據說當初王姮姬本來與瑯琊王氏好好定下婚約,奈何她自己朝三暮四,與一個寒門糾纏不清,舍棄了瑯琊王。

後來那寒門在朝中犯了事被賜死,王姮姬無枝可依,這才又找回了瑯琊王。瑯琊王被這麽一番玩弄,心中沒有怨氣才怪,是以婚後對她冷漠如冰。

女子的地位都是差不多的,憑什麽王姮姬能進祠堂,當家主,高高在上。

人有一得必有一失,王姮姬贏了事業,卻輸了情路,被丈夫所厭棄。

妯娌們心裏平衡了,氣人有笑人無,紛紛願意與王姮姬做閨中密友,聽她發怨牢騷,以滿足自己陰暗的心理。

王姮姬心如明鏡,愈發不喜這些應酬席面,能推就推。

她水深火熱,被當成珍稀動物一樣監視著,那人外表不在意,實則將她放置於外寬內忌的環境中,腹背受敵。

終究只她獨自一人負重前行罷了。

許太妃姨侄二人暫居小王宅,瞧宅中絡繹不絕形形色色的權貴,心生歆羨,求王姮姬也帶許昭容見見世面。

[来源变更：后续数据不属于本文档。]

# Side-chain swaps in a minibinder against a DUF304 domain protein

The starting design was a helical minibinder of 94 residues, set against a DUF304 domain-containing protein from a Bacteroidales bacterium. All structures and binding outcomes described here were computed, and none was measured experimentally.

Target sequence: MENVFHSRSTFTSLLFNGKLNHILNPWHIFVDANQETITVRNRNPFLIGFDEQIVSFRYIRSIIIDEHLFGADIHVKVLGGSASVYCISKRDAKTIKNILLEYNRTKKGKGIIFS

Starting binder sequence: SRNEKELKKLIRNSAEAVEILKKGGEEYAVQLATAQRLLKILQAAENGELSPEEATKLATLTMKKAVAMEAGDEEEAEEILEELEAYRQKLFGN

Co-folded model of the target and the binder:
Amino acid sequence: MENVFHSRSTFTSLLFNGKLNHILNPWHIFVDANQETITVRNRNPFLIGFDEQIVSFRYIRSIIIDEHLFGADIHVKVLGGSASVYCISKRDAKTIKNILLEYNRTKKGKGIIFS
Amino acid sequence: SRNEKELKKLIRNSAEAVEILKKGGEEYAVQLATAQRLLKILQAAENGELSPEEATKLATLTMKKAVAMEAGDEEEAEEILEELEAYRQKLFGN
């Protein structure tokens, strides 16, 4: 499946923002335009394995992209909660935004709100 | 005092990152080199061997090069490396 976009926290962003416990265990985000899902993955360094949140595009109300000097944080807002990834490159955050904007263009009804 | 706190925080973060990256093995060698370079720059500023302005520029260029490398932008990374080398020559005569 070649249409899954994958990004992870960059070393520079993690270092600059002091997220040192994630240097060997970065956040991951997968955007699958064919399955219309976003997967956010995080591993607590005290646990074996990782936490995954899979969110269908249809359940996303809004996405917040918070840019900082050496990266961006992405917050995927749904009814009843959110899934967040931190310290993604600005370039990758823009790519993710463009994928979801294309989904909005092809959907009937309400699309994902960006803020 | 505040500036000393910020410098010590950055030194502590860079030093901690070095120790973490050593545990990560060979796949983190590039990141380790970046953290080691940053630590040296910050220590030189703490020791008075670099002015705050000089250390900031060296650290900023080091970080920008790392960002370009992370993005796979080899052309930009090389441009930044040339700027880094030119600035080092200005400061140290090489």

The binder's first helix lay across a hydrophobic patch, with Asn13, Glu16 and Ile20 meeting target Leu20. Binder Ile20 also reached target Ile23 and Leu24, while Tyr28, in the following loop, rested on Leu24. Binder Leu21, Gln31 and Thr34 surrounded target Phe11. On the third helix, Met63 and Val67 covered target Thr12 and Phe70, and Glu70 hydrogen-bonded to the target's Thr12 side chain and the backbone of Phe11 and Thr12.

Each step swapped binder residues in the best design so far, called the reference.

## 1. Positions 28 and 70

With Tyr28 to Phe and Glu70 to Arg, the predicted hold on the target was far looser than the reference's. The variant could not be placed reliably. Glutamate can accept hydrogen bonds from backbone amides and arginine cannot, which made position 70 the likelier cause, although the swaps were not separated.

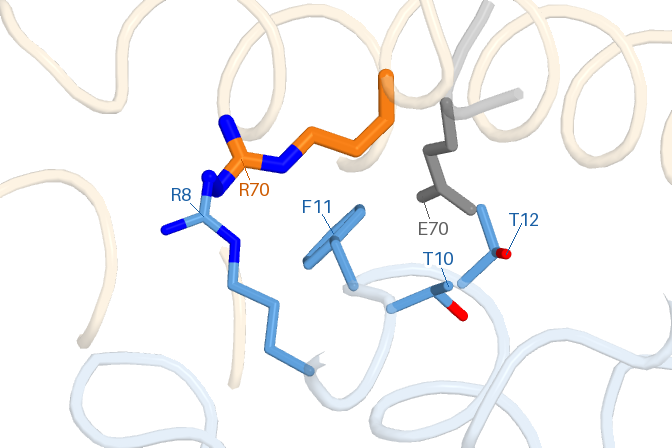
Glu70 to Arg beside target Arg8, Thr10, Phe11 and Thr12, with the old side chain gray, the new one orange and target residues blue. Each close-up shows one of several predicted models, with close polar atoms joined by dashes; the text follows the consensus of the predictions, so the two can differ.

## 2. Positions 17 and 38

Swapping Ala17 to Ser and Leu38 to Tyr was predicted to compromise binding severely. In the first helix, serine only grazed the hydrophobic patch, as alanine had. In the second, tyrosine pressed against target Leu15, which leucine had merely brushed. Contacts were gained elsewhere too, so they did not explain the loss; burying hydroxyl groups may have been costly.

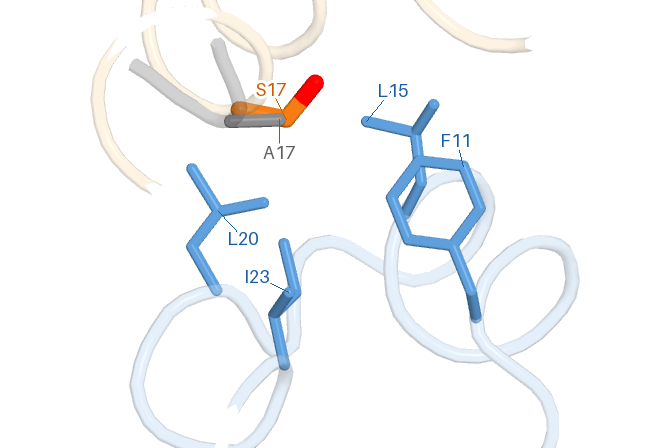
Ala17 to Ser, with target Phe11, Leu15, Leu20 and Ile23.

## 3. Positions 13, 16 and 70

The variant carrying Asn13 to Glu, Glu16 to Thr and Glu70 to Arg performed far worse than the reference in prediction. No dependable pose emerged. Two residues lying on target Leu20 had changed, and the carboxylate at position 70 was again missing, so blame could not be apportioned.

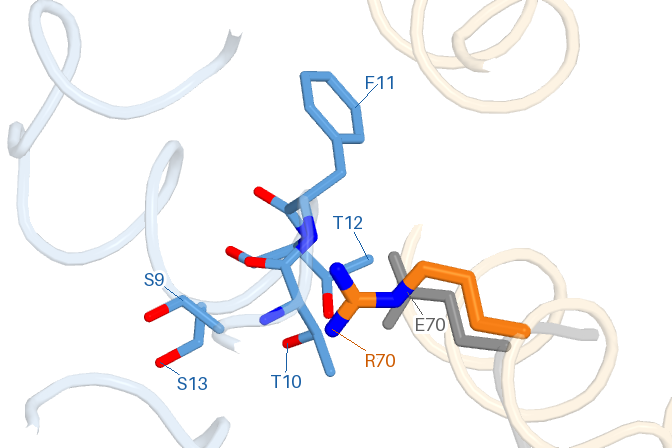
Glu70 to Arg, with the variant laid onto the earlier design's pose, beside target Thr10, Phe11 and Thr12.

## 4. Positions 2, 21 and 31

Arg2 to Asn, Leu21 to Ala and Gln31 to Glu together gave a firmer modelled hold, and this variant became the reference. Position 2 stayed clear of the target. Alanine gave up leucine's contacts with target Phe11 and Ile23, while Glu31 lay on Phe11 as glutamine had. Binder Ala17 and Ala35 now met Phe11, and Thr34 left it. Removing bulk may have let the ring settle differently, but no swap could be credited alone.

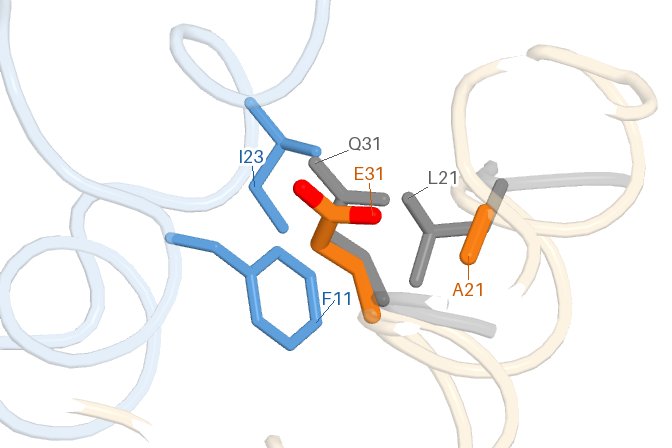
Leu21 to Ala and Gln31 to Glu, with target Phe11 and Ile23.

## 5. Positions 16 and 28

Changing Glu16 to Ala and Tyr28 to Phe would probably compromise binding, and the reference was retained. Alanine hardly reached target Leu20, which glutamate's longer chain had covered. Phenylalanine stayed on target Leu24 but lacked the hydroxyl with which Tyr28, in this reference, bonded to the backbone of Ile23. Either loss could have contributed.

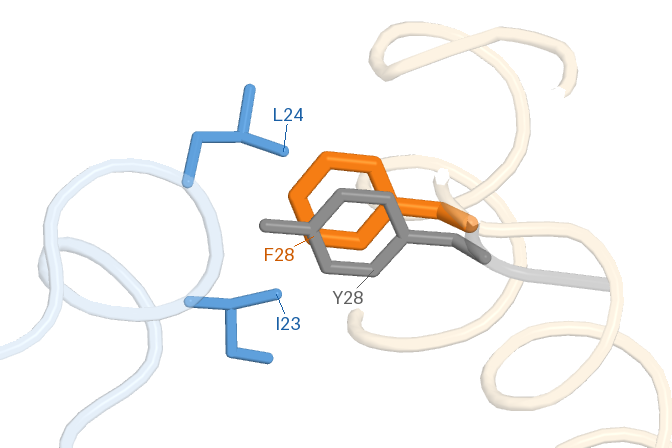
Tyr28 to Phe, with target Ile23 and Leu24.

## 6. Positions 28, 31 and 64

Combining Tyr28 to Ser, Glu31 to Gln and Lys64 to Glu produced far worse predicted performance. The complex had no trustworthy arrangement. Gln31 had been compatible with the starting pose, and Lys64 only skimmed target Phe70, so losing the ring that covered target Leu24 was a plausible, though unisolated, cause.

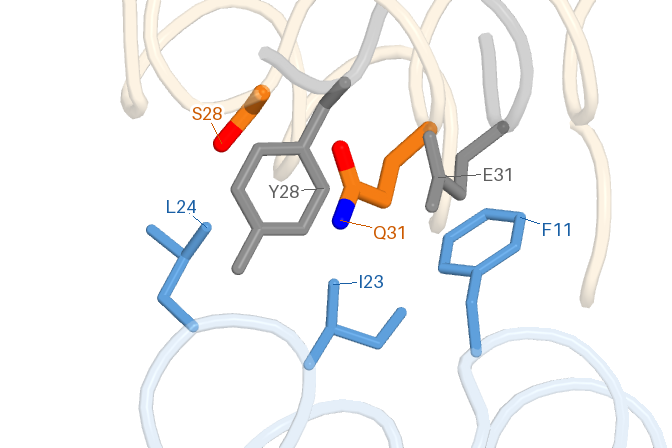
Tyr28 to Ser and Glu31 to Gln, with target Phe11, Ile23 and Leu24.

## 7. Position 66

眾所周知貴族是一個靠裙帶關系的內部圈子,具有極強的排外性,只有找到合適的引路人才能融入其中。

王姮姬幹脆利索地拒絕了。

她讓這姨侄二人留在小王宅,已是看郎靈寂面子上的莫大恩賜,不要得寸進尺。

許太妃受不了當眾被兒媳下面子,便和賓客議論著,“昭容這閨女素來得我兒靈寂喜歡,不日就要扶為妾室了。”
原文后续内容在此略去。